What needs to be done:
In the data below, locate the line containing "The computed verdict" and the line containing "Between the current", then retype both and everything between them exactly. Pictures are not part of the copy.

- Opening Delimiter -

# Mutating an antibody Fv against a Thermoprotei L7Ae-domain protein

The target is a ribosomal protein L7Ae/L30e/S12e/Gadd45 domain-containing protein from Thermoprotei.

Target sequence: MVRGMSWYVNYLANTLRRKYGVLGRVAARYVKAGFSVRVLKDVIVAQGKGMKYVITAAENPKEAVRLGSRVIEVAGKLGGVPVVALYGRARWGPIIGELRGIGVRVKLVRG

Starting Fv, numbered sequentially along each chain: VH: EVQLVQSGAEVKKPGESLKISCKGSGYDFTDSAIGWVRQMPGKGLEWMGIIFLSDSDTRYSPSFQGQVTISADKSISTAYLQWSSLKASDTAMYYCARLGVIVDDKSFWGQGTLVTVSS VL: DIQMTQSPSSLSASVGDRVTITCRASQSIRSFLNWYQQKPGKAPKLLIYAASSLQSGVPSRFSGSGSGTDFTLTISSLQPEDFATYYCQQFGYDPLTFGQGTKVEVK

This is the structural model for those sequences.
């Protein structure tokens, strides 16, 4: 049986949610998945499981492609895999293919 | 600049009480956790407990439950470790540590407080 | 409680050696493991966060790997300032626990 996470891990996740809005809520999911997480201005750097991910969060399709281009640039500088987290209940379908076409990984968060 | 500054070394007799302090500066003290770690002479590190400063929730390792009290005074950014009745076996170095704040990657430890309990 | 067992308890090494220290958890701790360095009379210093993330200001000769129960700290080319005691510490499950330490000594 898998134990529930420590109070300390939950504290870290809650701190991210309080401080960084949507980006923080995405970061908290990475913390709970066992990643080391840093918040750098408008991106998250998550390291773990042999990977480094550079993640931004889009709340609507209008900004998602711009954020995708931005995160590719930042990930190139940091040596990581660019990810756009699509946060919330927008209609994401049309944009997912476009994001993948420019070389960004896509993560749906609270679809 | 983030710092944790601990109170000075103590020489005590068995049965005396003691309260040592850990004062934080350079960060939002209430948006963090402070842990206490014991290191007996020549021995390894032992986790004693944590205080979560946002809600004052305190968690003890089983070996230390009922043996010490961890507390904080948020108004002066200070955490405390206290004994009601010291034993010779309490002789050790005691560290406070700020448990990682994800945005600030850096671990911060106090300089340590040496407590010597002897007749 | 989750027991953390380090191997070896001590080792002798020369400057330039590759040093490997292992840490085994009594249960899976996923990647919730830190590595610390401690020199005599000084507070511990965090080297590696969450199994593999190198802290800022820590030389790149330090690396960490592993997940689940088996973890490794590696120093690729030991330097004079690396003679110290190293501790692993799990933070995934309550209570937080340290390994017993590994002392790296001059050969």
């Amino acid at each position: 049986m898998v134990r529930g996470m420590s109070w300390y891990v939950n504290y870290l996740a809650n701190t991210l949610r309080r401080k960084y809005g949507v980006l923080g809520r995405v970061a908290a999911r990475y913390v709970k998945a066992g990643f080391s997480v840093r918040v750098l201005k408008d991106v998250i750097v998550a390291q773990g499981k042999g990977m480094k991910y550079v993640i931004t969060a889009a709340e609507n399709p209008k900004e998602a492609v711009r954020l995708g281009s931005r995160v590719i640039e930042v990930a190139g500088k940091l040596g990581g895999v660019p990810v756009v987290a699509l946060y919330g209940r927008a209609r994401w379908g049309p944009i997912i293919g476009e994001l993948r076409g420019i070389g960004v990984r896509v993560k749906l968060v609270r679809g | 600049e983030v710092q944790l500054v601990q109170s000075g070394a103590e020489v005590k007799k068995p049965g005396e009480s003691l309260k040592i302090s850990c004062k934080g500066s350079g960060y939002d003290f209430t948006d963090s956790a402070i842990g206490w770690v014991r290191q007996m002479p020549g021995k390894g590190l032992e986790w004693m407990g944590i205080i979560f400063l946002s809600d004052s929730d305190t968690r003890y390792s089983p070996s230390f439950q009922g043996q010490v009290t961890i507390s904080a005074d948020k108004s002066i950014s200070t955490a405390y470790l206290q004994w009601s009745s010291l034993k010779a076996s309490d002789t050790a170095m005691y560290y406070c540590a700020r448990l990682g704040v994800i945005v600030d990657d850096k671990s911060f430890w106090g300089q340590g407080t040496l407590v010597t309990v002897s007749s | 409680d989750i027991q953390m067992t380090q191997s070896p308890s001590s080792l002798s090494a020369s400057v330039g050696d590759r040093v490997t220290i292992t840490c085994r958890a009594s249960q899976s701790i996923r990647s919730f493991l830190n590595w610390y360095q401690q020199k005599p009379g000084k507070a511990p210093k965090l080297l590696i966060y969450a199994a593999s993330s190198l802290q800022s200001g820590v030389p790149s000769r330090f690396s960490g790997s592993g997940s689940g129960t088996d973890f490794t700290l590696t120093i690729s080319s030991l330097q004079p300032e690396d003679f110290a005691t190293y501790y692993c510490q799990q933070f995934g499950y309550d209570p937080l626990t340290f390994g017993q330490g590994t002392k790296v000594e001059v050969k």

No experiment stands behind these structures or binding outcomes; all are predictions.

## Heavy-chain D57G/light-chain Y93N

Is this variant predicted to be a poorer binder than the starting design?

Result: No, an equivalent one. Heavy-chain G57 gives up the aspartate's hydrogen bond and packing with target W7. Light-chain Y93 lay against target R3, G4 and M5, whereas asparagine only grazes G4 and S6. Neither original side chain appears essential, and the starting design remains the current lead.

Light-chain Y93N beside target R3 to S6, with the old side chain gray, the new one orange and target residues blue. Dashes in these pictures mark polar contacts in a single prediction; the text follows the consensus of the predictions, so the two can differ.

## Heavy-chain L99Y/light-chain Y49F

- Closing Delimiter -
- Opening Delimiter -

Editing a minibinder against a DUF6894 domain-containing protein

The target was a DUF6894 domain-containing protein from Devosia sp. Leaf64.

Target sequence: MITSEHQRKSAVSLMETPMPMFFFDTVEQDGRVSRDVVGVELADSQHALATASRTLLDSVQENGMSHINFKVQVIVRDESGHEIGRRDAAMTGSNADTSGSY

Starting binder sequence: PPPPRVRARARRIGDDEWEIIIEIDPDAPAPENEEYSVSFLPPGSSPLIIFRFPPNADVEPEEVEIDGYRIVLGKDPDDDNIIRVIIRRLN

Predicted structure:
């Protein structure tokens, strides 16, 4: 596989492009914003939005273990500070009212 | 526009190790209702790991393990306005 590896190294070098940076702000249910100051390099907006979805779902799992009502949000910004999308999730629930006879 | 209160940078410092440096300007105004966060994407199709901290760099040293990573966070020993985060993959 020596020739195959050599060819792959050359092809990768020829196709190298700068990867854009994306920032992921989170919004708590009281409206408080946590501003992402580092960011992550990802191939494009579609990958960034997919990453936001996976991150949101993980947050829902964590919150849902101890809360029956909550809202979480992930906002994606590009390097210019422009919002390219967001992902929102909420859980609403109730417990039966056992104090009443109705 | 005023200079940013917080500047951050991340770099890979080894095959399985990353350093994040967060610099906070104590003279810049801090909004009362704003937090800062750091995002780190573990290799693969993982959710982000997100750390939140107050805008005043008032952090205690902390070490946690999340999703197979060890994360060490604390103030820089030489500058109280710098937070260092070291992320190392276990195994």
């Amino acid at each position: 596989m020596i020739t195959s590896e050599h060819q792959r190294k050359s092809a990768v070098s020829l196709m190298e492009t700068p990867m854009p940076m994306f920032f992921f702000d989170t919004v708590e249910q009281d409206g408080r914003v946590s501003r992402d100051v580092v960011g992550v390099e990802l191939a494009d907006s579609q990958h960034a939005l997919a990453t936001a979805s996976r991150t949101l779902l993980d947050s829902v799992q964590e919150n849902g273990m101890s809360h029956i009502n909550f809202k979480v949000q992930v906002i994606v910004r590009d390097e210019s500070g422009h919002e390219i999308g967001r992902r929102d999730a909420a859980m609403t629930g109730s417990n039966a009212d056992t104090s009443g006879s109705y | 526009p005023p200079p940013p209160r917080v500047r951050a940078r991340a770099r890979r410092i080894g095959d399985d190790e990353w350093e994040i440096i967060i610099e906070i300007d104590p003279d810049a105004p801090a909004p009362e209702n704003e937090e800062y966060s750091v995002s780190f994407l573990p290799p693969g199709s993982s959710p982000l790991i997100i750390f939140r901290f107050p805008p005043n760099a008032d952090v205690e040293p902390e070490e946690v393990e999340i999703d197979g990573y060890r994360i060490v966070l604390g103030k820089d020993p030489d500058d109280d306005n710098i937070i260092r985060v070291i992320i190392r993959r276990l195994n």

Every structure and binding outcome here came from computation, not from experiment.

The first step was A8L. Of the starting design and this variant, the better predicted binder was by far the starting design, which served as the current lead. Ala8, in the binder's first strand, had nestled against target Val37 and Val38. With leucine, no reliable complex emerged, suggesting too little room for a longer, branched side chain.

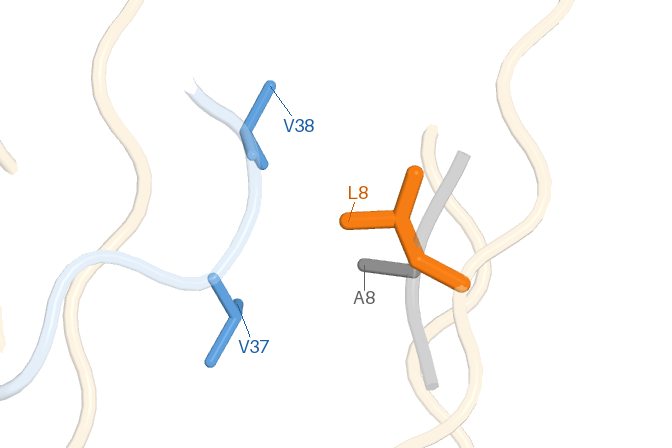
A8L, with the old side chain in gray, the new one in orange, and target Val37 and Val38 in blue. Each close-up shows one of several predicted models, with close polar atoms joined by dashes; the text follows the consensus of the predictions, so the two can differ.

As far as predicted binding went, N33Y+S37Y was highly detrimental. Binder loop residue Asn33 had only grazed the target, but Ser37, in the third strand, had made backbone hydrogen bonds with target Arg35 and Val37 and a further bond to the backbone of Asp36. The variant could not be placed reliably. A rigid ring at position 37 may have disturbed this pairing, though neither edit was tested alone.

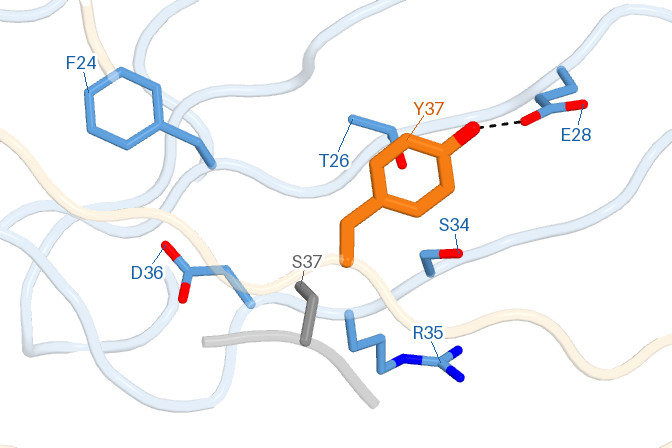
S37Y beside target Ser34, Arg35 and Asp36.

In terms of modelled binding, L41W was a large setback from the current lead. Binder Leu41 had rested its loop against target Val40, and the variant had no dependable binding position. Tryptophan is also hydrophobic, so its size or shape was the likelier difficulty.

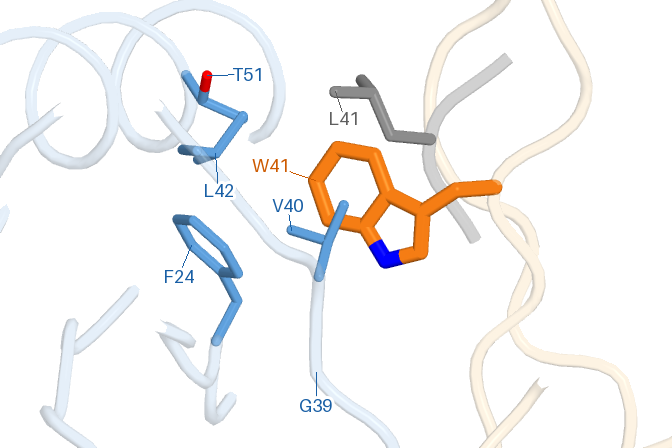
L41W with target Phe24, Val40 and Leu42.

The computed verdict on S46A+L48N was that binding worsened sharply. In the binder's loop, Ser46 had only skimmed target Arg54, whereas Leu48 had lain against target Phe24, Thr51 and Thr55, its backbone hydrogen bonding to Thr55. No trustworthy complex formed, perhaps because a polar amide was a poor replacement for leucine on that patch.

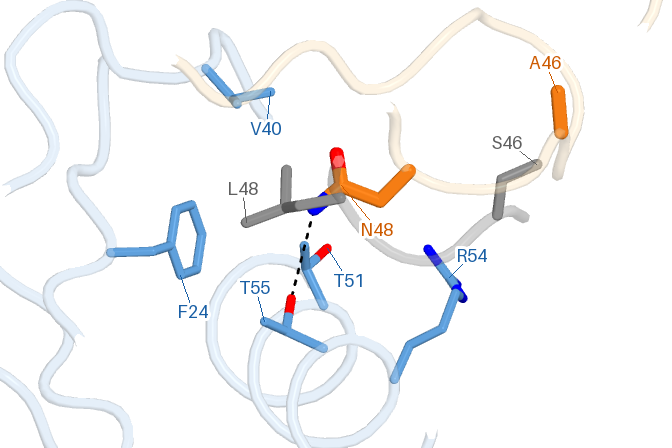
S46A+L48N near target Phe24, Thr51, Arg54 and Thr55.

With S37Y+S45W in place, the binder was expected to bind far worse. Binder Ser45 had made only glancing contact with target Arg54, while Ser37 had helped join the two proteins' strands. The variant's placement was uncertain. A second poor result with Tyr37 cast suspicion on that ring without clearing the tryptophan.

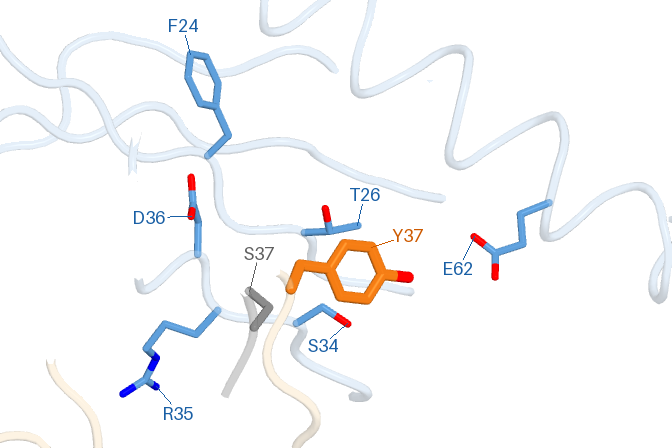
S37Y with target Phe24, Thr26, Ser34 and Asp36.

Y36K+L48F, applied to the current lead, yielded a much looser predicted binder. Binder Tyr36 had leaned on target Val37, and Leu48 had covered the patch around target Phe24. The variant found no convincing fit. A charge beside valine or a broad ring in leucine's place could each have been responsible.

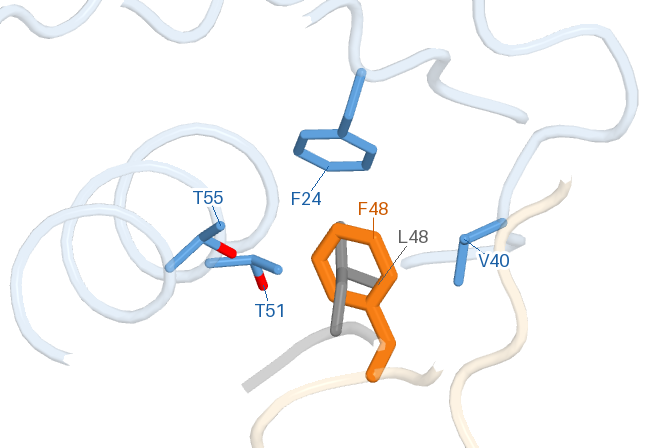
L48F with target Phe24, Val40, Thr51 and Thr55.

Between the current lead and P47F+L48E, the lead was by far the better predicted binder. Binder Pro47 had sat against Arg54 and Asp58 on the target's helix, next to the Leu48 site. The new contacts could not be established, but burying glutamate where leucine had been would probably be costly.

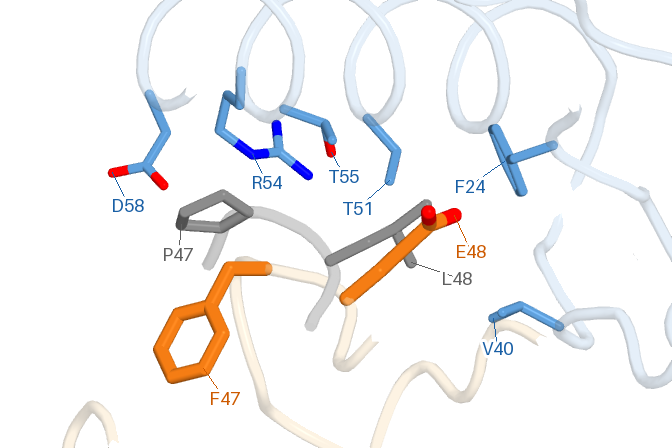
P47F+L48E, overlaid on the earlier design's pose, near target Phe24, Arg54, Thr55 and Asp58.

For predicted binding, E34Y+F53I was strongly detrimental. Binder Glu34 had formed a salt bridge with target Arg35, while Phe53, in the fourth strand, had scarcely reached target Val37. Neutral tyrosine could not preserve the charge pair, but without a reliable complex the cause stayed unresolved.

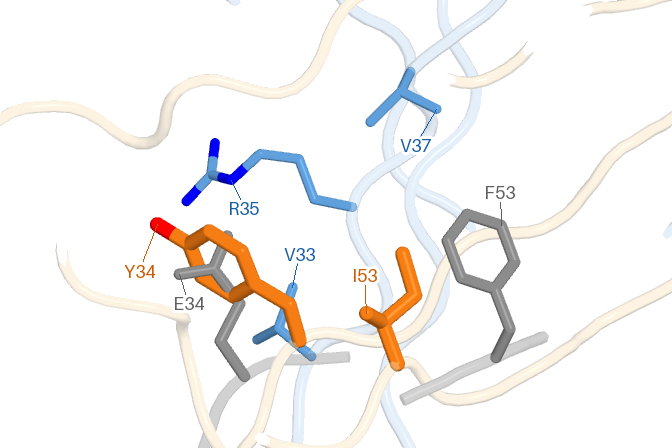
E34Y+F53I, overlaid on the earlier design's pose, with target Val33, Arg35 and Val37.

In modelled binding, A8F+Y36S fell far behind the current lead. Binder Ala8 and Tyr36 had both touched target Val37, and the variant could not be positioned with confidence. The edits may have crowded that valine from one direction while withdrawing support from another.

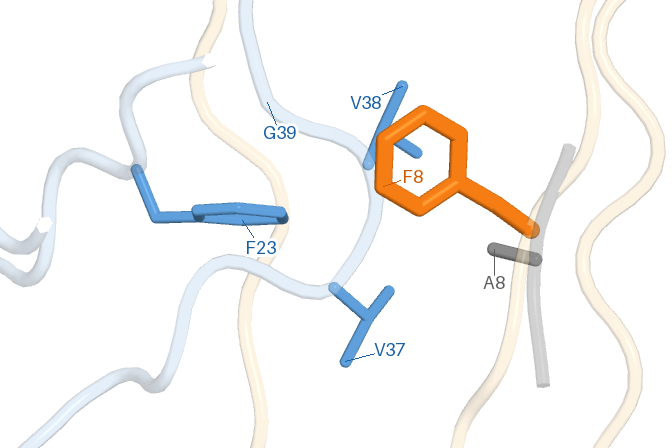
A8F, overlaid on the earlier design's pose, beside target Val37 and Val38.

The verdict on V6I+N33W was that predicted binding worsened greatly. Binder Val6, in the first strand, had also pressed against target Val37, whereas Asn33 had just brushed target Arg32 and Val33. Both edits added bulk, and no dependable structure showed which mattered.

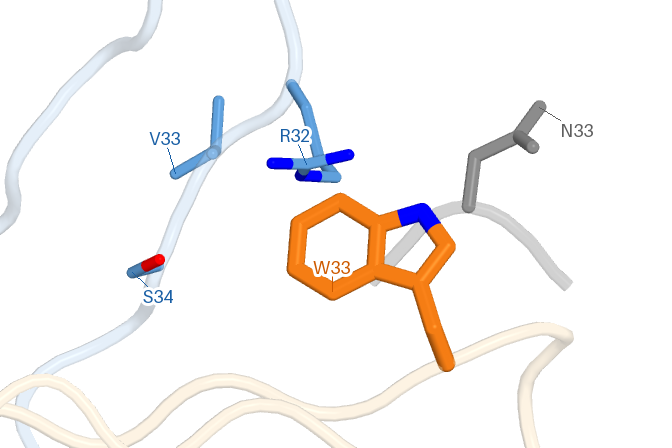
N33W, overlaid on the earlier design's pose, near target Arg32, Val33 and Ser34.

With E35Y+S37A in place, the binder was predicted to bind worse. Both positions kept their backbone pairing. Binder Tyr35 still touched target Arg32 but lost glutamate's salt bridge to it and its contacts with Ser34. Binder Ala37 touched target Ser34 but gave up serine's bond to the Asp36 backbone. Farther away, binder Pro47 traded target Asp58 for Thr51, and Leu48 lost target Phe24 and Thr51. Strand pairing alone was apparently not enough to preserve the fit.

- Closing Delimiter -

Result:
The computed verdict on S46A+L48N was that binding worsened sharply. In the binder's loop, Ser46 had only skimmed target Arg54, whereas Leu48 had lain against target Phe24, Thr51 and Thr55, its backbone hydrogen bonding to Thr55. No trustworthy complex formed, perhaps because a polar amide was a poor replacement for leucine on that patch.

S46A+L48N near target Phe24, Thr51, Arg54 and Thr55.

With S37Y+S45W in place, the binder was expected to bind far worse. Binder Ser45 had made only glancing contact with target Arg54, while Ser37 had helped join the two proteins' strands. The variant's placement was uncertain. A second poor result with Tyr37 cast suspicion on that ring without clearing the tryptophan.

S37Y with target Phe24, Thr26, Ser34 and Asp36.

Y36K+L48F, applied to the current lead, yielded a much looser predicted binder. Binder Tyr36 had leaned on target Val37, and Leu48 had covered the patch around target Phe24. The variant found no convincing fit. A charge beside valine or a broad ring in leucine's place could each have been responsible.

L48F with target Phe24, Val40, Thr51 and Thr55.

Between the current lead and P47F+L48E, the lead was by far the better predicted binder. Binder Pro47 had sat against Arg54 and Asp58 on the target's helix, next to the Leu48 site. The new contacts could not be established, but burying glutamate where leucine had been would probably be costly.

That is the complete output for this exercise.